Sanatçının sanat içerisindeki mücadelesi doğrudan politik mücadele içerisindeki mücadelesinden farklıdır. Onu politik önderliğin gözünde tuhaflaştıran budur. Oligarkların ruhunu okşayan da. Sol politika önderliği kendisini kapitalist oligarşiyle karşılaştırmaya başladığında elbette gönlünün okşanmasını o da bekler. Sol içerisinde mücadele veren sanatçıdan soytarılaşmasını beklemektir bu. Onlarsa soytarılaşmaya direnir. Gerçek sanatçılarsa tabii. O zaman hazır soytarıları kullanmayı denersin. İhanet içerisinde değilsen, ne yaptığının bilincinde değilsindir. Acı olan da zaten solda görünüp faşistin elini öpme kuyruğuna girenle aynı oksijeni tenefüs etmek değil, tekellerin allayıp pullayıp ortalığa saldığı yarım akıllılara öpsün diye elini uzatmaktır.

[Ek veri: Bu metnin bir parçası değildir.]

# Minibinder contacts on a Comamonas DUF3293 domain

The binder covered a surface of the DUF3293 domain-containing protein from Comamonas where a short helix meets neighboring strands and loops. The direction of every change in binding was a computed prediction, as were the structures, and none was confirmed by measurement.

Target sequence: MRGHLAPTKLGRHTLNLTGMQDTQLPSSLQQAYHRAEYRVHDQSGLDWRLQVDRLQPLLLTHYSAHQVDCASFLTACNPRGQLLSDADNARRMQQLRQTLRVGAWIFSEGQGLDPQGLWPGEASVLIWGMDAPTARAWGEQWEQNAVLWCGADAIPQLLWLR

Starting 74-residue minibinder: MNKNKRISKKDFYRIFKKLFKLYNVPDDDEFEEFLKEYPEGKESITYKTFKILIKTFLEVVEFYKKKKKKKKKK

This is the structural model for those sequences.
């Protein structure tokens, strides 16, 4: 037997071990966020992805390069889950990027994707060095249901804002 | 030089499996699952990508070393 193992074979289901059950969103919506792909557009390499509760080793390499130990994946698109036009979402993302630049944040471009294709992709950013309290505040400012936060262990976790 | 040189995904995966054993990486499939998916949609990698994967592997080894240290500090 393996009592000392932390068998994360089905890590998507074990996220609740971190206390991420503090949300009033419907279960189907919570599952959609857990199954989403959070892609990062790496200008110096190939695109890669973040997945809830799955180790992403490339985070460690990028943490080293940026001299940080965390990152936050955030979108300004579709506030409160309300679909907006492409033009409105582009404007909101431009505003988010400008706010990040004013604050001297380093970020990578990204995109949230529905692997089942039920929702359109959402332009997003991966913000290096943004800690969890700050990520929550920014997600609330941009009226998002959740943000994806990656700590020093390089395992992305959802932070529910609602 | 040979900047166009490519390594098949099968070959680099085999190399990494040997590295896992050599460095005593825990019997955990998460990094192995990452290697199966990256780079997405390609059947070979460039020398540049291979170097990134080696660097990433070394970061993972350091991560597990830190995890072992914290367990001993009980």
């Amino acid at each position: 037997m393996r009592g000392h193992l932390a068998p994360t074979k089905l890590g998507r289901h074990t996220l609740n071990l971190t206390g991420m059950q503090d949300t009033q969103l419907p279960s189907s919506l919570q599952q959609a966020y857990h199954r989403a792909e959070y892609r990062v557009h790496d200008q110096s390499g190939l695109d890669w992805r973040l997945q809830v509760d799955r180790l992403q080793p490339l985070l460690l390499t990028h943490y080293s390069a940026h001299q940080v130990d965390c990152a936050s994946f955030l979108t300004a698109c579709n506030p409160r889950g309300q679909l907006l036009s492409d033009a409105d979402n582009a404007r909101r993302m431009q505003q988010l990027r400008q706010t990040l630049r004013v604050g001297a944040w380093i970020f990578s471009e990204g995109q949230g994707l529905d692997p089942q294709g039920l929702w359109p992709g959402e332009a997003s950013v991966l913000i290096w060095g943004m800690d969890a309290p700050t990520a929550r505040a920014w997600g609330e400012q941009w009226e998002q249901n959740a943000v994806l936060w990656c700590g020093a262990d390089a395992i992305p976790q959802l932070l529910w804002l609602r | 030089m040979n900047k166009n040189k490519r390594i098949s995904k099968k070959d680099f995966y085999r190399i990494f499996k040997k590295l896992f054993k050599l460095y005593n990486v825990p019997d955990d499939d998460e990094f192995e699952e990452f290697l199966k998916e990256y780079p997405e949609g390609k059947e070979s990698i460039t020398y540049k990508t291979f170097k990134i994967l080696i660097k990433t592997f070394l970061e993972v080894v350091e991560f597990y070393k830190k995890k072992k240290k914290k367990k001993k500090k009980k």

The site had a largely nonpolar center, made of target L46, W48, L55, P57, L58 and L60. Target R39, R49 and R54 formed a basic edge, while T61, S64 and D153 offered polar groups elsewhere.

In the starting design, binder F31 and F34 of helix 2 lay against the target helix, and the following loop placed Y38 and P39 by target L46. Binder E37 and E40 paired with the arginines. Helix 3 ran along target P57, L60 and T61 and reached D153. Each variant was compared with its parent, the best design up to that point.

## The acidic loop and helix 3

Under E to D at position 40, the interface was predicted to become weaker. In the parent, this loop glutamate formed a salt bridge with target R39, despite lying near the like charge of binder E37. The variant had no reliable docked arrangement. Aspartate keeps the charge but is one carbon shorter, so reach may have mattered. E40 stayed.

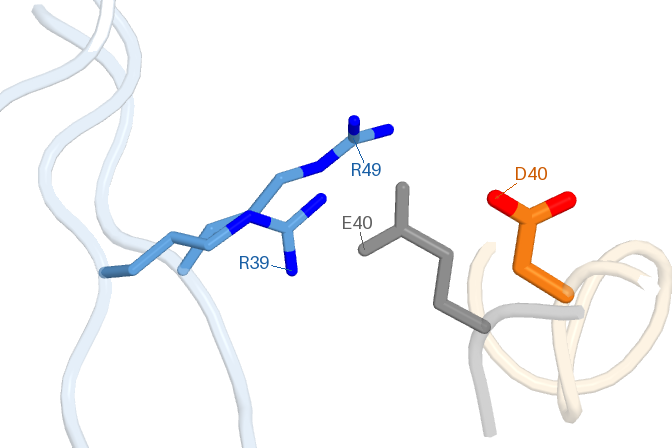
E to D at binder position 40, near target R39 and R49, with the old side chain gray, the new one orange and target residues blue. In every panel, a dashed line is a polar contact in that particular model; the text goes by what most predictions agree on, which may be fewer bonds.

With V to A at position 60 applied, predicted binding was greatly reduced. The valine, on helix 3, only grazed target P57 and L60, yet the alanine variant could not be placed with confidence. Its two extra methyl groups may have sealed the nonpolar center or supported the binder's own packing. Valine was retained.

Kültürün inkarı herhalde sonunda insanlığın inkarına varır: Neden devrime ihtiyaç duyulsun ki? Herşey zaten kendi halinde, kendi kendine devinmiyor mu? Diyalektiği yorumlarken aşırıya kaçmayalım lütfen. Biz, maddeciyiz maddeci! Zaten kapitalizmin emeği maddeye dönüştürme becerisine hayran kalmamak elde mi? Tabii ki döktükleri kanda boğulacaklar yani. Bak, Marx da tam onu diyor, istersen hemen bulayım; neredeydi? Solcu(!) yayınevlerinin bastıklarına bir bakınız. Yüzlercesi var. Editörleri, basılıp dağıtımı yapıldıktan sonra okuyorlar bunları. O kadar çeşitli ve çokturlar ki, hangi birine yetişeceksin? Sal gitsin. Bunların, bir de sinemacıların, bir de plastikçilerin vd. yararlandırıldıkları fonlara da hiç kafayı takmayın. Bunlar, çok kültürlülük halleridir.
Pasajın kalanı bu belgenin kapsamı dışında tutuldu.